As night fell, a Hungarian police Jeep patrolled side roads on the Macedonian side of the border, looking for smugglers and migrants trying to evade the tightening controls.

Even for war refugees from Syria, whom Germany officially continues to welcome, passage into Macedonia is now considerably slower than in 2015.

Macedonia has closed the border on several days this month. On other days it lets only a limited number enter. Macedonian officials say they are helping northern neighbors Serbia, Croatia and Slovenia to manage the flow of migrants and avoid bottlenecks. “Our upper limit is determined by the stream up north,” said Mr. Poposki, the foreign minister.

Bederdin Habib, a wheelchair-bound 59-year-old who said he was from Aleppo, Syria, spent two days on the Greek side of the border with his three sons, waiting to be allowed into Macedonia. They said they had been on the road from Syria for 20 days, often sleeping rough as relief organizations didn’t have enough heated tents.

Meanwhile, Greece—which last year let migrants leave its territory as fast as they entered—has been forced to slow down the transport of people to its northern border. Last week, more than a thousand migrants were camping at three gas stations along the road from Athens to the border town of Idomeni.

Hungarian border police arrive at a transit camp on the Macedonia-Greece border near Gevgelija on Jan. 6. ENLARGE
Hungarian border police arrive at a transit camp on the Macedonia-Greece border near Gevgelija on Jan. 6. Photo: ognen teofilvovski/Reuters

Police at Idomeni said the gas-station camps are being used to avoid a crush on days when Macedonia lets though only a few hundred.
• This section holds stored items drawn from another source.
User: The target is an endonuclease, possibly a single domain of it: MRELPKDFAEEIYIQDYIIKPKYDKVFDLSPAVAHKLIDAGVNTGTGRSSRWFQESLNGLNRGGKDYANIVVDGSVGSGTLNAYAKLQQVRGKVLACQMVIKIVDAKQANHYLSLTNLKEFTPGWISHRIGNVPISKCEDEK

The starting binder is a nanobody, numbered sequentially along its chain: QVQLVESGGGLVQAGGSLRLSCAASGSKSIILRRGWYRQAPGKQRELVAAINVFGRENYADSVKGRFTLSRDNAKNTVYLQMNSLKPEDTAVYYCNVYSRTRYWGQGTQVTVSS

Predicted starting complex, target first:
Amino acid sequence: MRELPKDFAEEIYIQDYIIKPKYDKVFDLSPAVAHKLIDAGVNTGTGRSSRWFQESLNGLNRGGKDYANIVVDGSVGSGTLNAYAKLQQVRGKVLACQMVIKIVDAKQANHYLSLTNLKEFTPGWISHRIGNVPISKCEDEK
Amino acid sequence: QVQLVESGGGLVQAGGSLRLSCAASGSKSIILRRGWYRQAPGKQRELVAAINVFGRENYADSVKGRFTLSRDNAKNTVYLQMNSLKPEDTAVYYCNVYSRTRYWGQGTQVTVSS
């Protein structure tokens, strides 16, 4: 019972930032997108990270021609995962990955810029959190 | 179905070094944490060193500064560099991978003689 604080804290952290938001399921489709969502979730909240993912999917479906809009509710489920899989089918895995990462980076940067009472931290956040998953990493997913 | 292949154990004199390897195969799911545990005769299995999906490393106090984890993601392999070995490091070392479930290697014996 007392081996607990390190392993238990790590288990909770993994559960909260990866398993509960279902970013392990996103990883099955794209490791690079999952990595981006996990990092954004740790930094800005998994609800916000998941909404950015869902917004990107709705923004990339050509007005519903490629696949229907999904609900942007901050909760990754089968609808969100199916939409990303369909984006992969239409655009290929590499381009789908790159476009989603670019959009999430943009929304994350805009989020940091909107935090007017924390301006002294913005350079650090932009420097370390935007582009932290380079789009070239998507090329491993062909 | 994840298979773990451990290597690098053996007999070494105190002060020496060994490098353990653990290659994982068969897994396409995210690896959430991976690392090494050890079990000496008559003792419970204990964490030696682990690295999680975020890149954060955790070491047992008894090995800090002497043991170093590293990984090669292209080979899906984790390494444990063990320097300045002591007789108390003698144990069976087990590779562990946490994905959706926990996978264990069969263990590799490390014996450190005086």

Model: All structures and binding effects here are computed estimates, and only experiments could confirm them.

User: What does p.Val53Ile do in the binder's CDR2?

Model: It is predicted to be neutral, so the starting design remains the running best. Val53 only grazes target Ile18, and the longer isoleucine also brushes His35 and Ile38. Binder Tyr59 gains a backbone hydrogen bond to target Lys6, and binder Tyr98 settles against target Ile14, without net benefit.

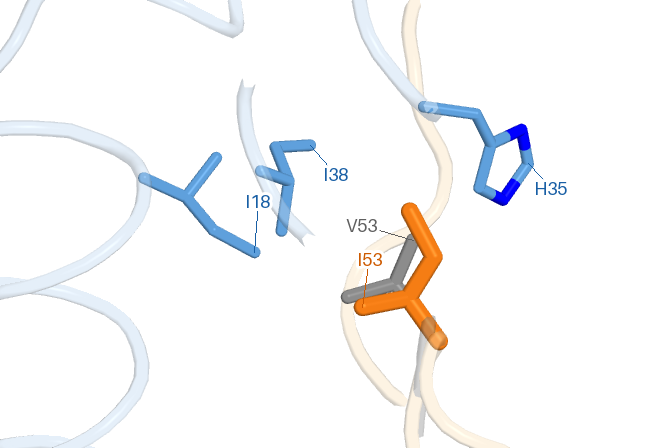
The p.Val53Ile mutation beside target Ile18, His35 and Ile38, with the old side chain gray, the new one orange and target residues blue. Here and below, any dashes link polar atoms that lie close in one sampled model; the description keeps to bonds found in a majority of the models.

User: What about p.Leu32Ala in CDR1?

A bus trip to the border now takes two or three days, compared with eight to 10 hours last year, says bus driver Sheptim Disha.

Ms. Merkel remains skeptical about cutting off Greece, according to people familiar with her thinking: She shares Athens’s concerns that swelling numbers of trapped, frustrated migrants could destabilize a country still struggling with a long-running debt crisis.

But despite Ms. Merkel’s warm words for Syrian war refugees, her government is desperate to avoid a repeat of 2015, when a million asylum seekers and irregular migrants entered the country.

“We must absolutely prevent the inflow rising massively again in the springtime,” Ms. Merkel’s interior minister, Thomas de Maizière, said in an interview with news magazine Der Spiegel published Saturday. “Time is running out.”

The EU wants Greece to hold on to migrants, claiming bona-fide refugees can be spread around Europe under the relocation scheme, while unwanted economic migrants can be returned home. But Greece has so far been reluctant to hold tens of thousands in camps because there is little sign that other countries will take them in. As controls tighten on its northern border, however, the pressure is mounting on Greece.